### [Your objective]
Search the records for "side". Report every line where it occurs.

"""

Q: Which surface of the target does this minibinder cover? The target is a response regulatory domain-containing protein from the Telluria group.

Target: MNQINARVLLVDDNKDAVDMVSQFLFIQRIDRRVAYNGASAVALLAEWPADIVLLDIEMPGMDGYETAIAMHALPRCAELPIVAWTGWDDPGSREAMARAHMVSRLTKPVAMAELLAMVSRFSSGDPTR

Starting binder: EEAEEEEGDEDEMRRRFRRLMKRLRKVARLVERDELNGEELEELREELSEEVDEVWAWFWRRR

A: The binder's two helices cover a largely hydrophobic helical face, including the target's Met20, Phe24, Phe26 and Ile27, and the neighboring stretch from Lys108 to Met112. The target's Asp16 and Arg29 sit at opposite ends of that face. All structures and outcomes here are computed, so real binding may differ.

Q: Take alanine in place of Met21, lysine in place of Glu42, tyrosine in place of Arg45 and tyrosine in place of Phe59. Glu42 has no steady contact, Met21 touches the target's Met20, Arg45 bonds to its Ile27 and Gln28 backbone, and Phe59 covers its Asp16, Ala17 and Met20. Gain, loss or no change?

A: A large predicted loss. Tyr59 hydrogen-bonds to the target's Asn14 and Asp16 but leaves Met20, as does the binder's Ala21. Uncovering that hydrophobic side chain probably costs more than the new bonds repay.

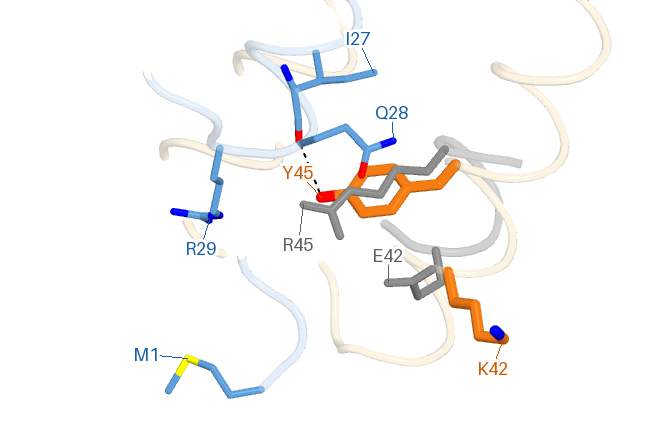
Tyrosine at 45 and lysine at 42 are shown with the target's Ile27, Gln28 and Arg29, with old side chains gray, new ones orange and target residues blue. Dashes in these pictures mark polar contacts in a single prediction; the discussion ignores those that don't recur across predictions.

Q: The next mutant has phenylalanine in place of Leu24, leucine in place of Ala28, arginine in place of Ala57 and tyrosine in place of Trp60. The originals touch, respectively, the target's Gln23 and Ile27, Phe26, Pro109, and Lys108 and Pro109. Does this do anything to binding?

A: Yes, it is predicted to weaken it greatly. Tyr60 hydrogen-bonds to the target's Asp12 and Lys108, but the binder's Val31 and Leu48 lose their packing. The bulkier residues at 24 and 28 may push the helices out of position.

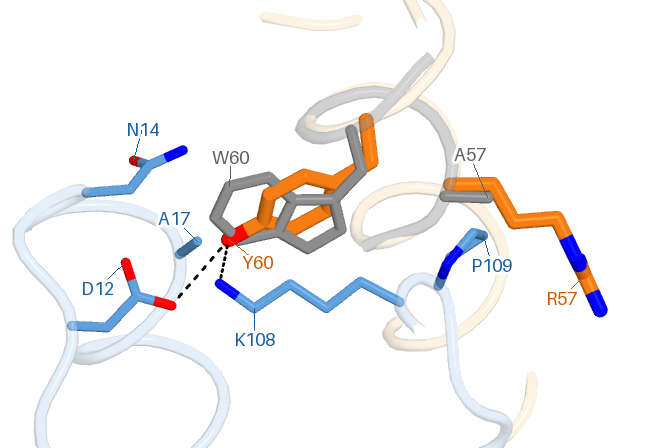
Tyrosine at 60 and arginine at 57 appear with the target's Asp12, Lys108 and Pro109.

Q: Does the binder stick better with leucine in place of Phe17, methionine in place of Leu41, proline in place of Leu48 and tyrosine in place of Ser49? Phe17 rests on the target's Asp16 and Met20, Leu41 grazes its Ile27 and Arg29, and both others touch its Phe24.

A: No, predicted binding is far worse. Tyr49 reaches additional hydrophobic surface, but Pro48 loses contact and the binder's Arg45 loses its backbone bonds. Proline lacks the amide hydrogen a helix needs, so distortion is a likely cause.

"""

### [Output for this task]
A: A large predicted loss. Tyr59 hydrogen-bonds to the target's Asn14 and Asp16 but leaves Met20, as does the binder's Ala21. Uncovering that hydrophobic side chain probably costs more than the new bonds repay.
Tyrosine at 45 and lysine at 42 are shown with the target's Ile27, Gln28 and Arg29, with old side chains gray, new ones orange and target residues blue. Dashes in these pictures mark polar contacts in a single prediction; the discussion ignores those that don't recur across predictions.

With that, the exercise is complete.